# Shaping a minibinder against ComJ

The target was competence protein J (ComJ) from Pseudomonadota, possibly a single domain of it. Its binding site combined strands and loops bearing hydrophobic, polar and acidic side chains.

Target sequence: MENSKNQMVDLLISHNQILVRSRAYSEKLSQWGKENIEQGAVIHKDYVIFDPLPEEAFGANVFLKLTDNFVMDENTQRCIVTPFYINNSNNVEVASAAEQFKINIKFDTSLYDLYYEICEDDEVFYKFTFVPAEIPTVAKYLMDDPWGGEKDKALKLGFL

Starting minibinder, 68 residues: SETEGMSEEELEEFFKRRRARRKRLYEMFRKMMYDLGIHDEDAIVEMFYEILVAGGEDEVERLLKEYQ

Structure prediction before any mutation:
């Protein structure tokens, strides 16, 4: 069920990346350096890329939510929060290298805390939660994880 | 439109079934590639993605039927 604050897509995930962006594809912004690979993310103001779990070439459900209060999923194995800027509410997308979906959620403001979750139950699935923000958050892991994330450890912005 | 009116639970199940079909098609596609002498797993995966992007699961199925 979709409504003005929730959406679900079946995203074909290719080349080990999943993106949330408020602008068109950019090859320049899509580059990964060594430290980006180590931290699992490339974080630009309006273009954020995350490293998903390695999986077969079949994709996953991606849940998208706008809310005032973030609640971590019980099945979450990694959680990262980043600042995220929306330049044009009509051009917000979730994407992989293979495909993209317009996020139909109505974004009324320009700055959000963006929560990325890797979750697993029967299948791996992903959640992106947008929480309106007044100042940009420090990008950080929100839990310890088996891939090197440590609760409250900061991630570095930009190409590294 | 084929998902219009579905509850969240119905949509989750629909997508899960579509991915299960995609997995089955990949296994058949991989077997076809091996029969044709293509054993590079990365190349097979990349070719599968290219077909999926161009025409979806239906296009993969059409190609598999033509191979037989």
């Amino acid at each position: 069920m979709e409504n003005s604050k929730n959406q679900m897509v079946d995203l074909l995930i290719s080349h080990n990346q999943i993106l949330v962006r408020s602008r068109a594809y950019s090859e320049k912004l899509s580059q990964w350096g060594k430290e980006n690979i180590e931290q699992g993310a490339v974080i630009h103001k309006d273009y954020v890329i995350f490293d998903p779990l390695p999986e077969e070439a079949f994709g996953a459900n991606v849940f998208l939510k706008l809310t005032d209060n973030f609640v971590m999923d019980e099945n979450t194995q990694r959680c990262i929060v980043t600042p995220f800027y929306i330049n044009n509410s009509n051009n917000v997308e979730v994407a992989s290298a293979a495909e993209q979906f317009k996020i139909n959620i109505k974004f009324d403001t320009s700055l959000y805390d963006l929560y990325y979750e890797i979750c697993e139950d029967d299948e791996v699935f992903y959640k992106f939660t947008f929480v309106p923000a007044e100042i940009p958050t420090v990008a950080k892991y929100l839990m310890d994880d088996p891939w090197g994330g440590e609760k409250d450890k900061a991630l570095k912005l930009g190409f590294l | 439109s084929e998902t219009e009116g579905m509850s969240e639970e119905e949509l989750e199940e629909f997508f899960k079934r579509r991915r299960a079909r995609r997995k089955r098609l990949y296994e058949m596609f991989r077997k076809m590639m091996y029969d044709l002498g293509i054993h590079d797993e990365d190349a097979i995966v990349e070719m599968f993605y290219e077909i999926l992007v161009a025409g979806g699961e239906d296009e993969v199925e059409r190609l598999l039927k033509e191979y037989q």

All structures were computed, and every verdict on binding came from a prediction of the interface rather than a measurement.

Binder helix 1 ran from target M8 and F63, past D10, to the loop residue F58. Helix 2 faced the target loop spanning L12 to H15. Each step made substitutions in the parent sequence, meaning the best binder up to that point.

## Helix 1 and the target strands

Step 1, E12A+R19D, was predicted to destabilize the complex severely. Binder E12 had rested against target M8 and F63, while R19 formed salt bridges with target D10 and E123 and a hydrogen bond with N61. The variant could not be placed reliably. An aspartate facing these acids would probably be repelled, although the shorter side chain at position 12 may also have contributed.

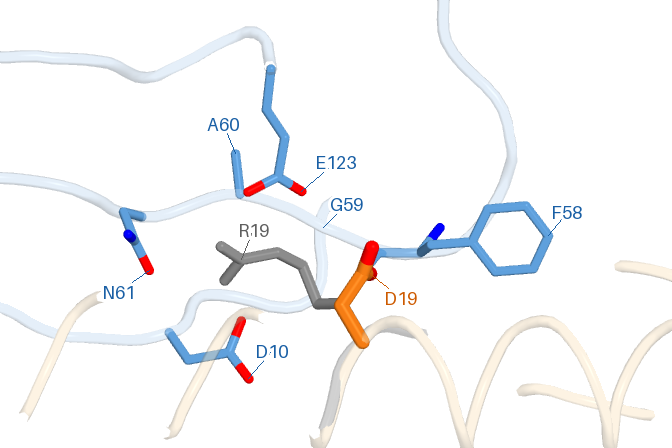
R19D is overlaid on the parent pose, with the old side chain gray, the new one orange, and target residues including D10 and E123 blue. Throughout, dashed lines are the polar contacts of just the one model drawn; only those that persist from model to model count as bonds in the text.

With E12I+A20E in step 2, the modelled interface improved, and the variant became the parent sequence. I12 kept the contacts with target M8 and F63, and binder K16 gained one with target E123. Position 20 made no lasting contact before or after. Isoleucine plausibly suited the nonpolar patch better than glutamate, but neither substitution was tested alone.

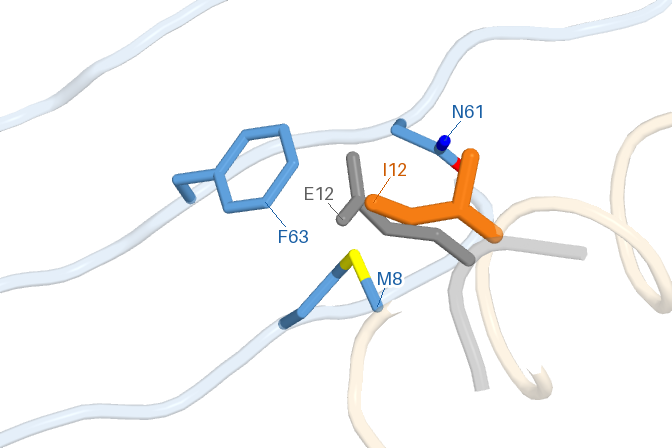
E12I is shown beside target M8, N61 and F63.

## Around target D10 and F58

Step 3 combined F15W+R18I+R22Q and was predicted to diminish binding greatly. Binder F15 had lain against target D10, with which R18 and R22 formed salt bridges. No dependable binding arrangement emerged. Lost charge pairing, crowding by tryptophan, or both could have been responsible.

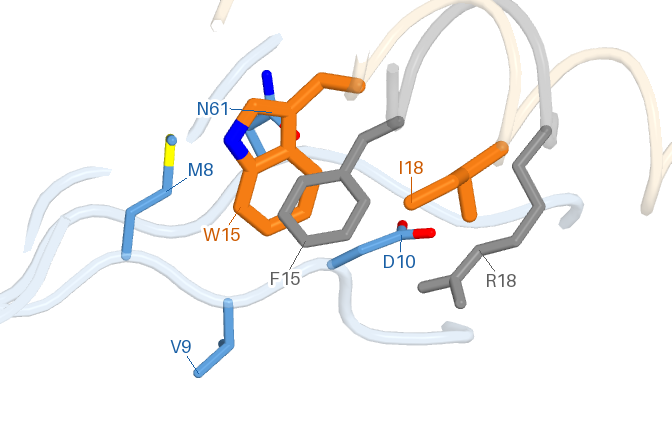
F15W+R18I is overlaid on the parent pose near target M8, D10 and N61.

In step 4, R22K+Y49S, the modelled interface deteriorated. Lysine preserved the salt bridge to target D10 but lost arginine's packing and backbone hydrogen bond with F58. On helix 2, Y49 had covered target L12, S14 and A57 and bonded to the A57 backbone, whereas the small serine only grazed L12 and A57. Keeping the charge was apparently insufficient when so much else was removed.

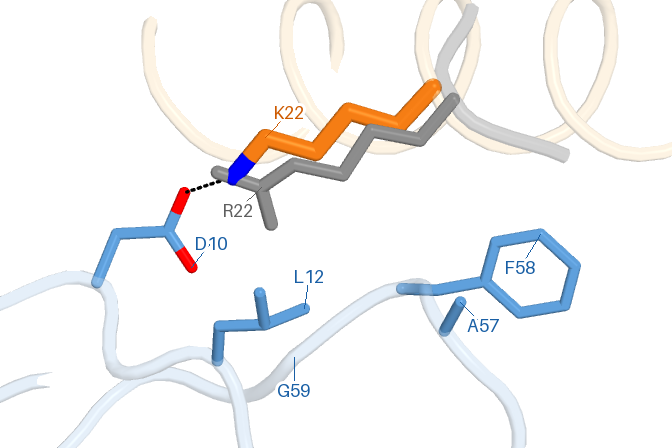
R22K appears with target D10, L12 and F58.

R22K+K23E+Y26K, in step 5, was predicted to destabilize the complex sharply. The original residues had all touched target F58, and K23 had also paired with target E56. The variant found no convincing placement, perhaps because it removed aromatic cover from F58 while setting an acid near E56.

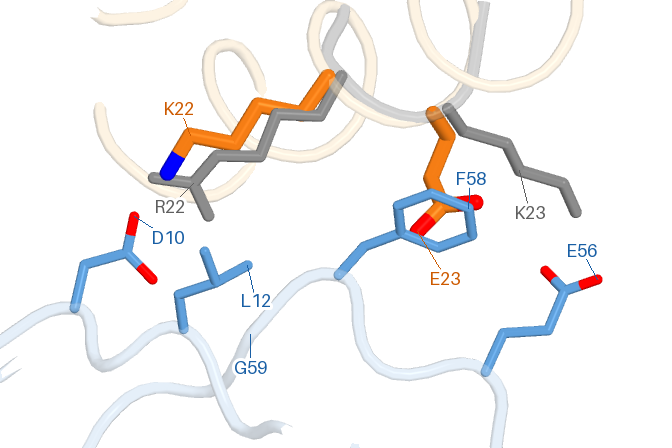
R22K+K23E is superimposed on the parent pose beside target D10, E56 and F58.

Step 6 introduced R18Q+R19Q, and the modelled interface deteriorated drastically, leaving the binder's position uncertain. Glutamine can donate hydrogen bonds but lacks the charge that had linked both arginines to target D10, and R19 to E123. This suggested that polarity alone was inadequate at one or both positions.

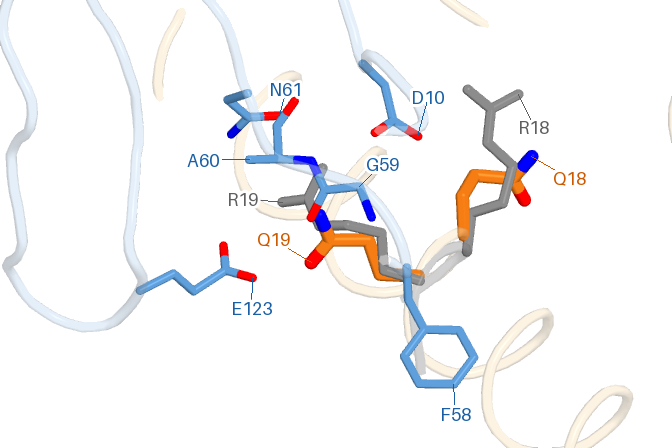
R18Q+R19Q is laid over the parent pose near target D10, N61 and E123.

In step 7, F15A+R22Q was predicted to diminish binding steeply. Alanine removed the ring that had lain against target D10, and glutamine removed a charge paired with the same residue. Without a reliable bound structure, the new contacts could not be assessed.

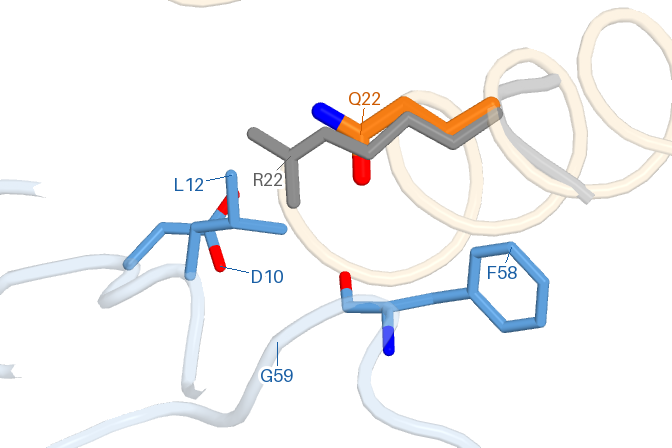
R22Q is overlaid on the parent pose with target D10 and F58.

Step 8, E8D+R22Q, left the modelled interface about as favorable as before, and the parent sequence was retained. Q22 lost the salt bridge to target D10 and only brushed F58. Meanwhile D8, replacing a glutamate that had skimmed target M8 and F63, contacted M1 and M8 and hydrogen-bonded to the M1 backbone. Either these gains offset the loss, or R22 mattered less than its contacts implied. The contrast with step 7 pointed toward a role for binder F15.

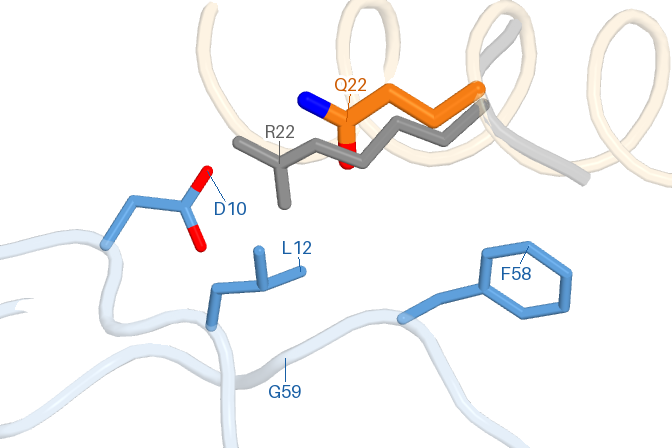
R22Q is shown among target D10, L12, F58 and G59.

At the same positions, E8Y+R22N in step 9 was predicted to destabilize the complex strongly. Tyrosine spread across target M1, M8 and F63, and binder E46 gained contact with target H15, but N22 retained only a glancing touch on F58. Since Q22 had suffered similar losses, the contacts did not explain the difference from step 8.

What is required - Quote each entry above verbatim and drop the pictures.

Written solution -
# Shaping a minibinder against ComJ

The target was competence protein J (ComJ) from Pseudomonadota, possibly a single domain of it. Its binding site combined strands and loops bearing hydrophobic, polar and acidic side chains.

Target sequence: MENSKNQMVDLLISHNQILVRSRAYSEKLSQWGKENIEQGAVIHKDYVIFDPLPEEAFGANVFLKLTDNFVMDENTQRCIVTPFYINNSNNVEVASAAEQFKINIKFDTSLYDLYYEICEDDEVFYKFTFVPAEIPTVAKYLMDDPWGGEKDKALKLGFL

Starting minibinder, 68 residues: SETEGMSEEELEEFFKRRRARRKRLYEMFRKMMYDLGIHDEDAIVEMFYEILVAGGEDEVERLLKEYQ

Structure prediction before any mutation:
């Protein structure tokens, strides 16, 4: 069920990346350096890329939510929060290298805390939660994880 | 439109079934590639993605039927 604050897509995930962006594809912004690979993310103001779990070439459900209060999923194995800027509410997308979906959620403001979750139950699935923000958050892991994330450890912005 | 009116639970199940079909098609596609002498797993995966992007699961199925 979709409504003005929730959406679900079946995203074909290719080349080990999943993106949330408020602008068109950019090859320049899509580059990964060594430290980006180590931290699992490339974080630009309006273009954020995350490293998903390695999986077969079949994709996953991606849940998208706008809310005032973030609640971590019980099945979450990694959680990262980043600042995220929306330049044009009509051009917000979730994407992989293979495909993209317009996020139909109505974004009324320009700055959000963006929560990325890797979750697993029967299948791996992903959640992106947008929480309106007044100042940009420090990008950080929100839990310890088996891939090197440590609760409250900061991630570095930009190409590294 | 084929998902219009579905509850969240119905949509989750629909997508899960579509991915299960995609997995089955990949296994058949991989077997076809091996029969044709293509054993590079990365190349097979990349070719599968290219077909999926161009025409979806239906296009993969059409190609598999033509191979037989």
């Amino acid at each position: 069920m979709e409504n003005s604050k929730n959406q679900m897509v079946d995203l074909l995930i290719s080349h080990n990346q999943i993106l949330v962006r408020s602008r068109a594809y950019s090859e320049k912004l899509s580059q990964w350096g060594k430290e980006n690979i180590e931290q699992g993310a490339v974080i630009h103001k309006d273009y954020v890329i995350f490293d998903p779990l390695p999986e077969e070439a079949f994709g996953a459900n991606v849940f998208l939510k706008l809310t005032d209060n973030f609640v971590m999923d019980e099945n979450t194995q990694r959680c990262i929060v980043t600042p995220f800027y929306i330049n044009n509410s009509n051009n917000v997308e979730v994407a992989s290298a293979a495909e993209q979906f317009k996020i139909n959620i109505k974004f009324d403001t320009s700055l959000y805390d963006l929560y990325y979750e890797i979750c697993e139950d029967d299948e791996v699935f992903y959640k992106f939660t947008f929480v309106p923000a007044e100042i940009p958050t420090v990008a950080k892991y929100l839990m310890d994880d088996p891939w090197g994330g440590e609760k409250d450890k900061a991630l570095k912005l930009g190409f590294l | 439109s084929e998902t219009e009116g579905m509850s969240e639970e119905e949509l989750e199940e629909f997508f899960k079934r579509r991915r299960a079909r995609r997995k089955r098609l990949y296994e058949m596609f991989r077997k076809m590639m091996y029969d044709l002498g293509i054993h590079d797993e990365d190349a097979i995966v990349e070719m599968f993605y290219e077909i999926l992007v161009a025409g979806g699961e239906d296009e993969v199925e059409r190609l598999l039927k033509e191979y037989q």

All structures were computed, and every verdict on binding came from a prediction of the interface rather than a measurement.

Binder helix 1 ran from target M8 and F63, past D10, to the loop residue F58. Helix 2 faced the target loop spanning L12 to H15. Each step made substitutions in the parent sequence, meaning the best binder up to that point.

## Helix 1 and the target strands

Step 1, E12A+R19D, was predicted to destabilize the complex severely. Binder E12 had rested against target M8 and F63, while R19 formed salt bridges with target D10 and E123 and a hydrogen bond with N61. The variant could not be placed reliably. An aspartate facing these acids would probably be repelled, although the shorter side chain at position 12 may also have contributed.

R19D is overlaid on the parent pose, with the old side chain gray, the new one orange, and target residues including D10 and E123 blue. Throughout, dashed lines are the polar contacts of just the one model drawn; only those that persist from model to model count as bonds in the text.

With E12I+A20E in step 2, the modelled interface improved, and the variant became the parent sequence. I12 kept the contacts with target M8 and F63, and binder K16 gained one with target E123. Position 20 made no lasting contact before or after. Isoleucine plausibly suited the nonpolar patch better than glutamate, but neither substitution was tested alone.

E12I is shown beside target M8, N61 and F63.

## Around target D10 and F58

Step 3 combined F15W+R18I+R22Q and was predicted to diminish binding greatly. Binder F15 had lain against target D10, with which R18 and R22 formed salt bridges. No dependable binding arrangement emerged. Lost charge pairing, crowding by tryptophan, or both could have been responsible.

F15W+R18I is overlaid on the parent pose near target M8, D10 and N61.

In step 4, R22K+Y49S, the modelled interface deteriorated. Lysine preserved the salt bridge to target D10 but lost arginine's packing and backbone hydrogen bond with F58. On helix 2, Y49 had covered target L12, S14 and A57 and bonded to the A57 backbone, whereas the small serine only grazed L12 and A57. Keeping the charge was apparently insufficient when so much else was removed.

R22K appears with target D10, L12 and F58.

R22K+K23E+Y26K, in step 5, was predicted to destabilize the complex sharply. The original residues had all touched target F58, and K23 had also paired with target E56. The variant found no convincing placement, perhaps because it removed aromatic cover from F58 while setting an acid near E56.

R22K+K23E is superimposed on the parent pose beside target D10, E56 and F58.

Step 6 introduced R18Q+R19Q, and the modelled interface deteriorated drastically, leaving the binder's position uncertain. Glutamine can donate hydrogen bonds but lacks the charge that had linked both arginines to target D10, and R19 to E123. This suggested that polarity alone was inadequate at one or both positions.

R18Q+R19Q is laid over the parent pose near target D10, N61 and E123.

In step 7, F15A+R22Q was predicted to diminish binding steeply. Alanine removed the ring that had lain against target D10, and glutamine removed a charge paired with the same residue. Without a reliable bound structure, the new contacts could not be assessed.

R22Q is overlaid on the parent pose with target D10 and F58.

Step 8, E8D+R22Q, left the modelled interface about as favorable as before, and the parent sequence was retained. Q22 lost the salt bridge to target D10 and only brushed F58. Meanwhile D8, replacing a glutamate that had skimmed target M8 and F63, contacted M1 and M8 and hydrogen-bonded to the M1 backbone. Either these gains offset the loss, or R22 mattered less than its contacts implied. The contrast with step 7 pointed toward a role for binder F15.

R22Q is shown among target D10, L12, F58 and G59.

At the same positions, E8Y+R22N in step 9 was predicted to destabilize the complex strongly. Tyrosine spread across target M1, M8 and F63, and binder E46 gained contact with target H15, but N22 retained only a glancing touch on F58. Since Q22 had suffered similar losses, the contacts did not explain the difference from step 8.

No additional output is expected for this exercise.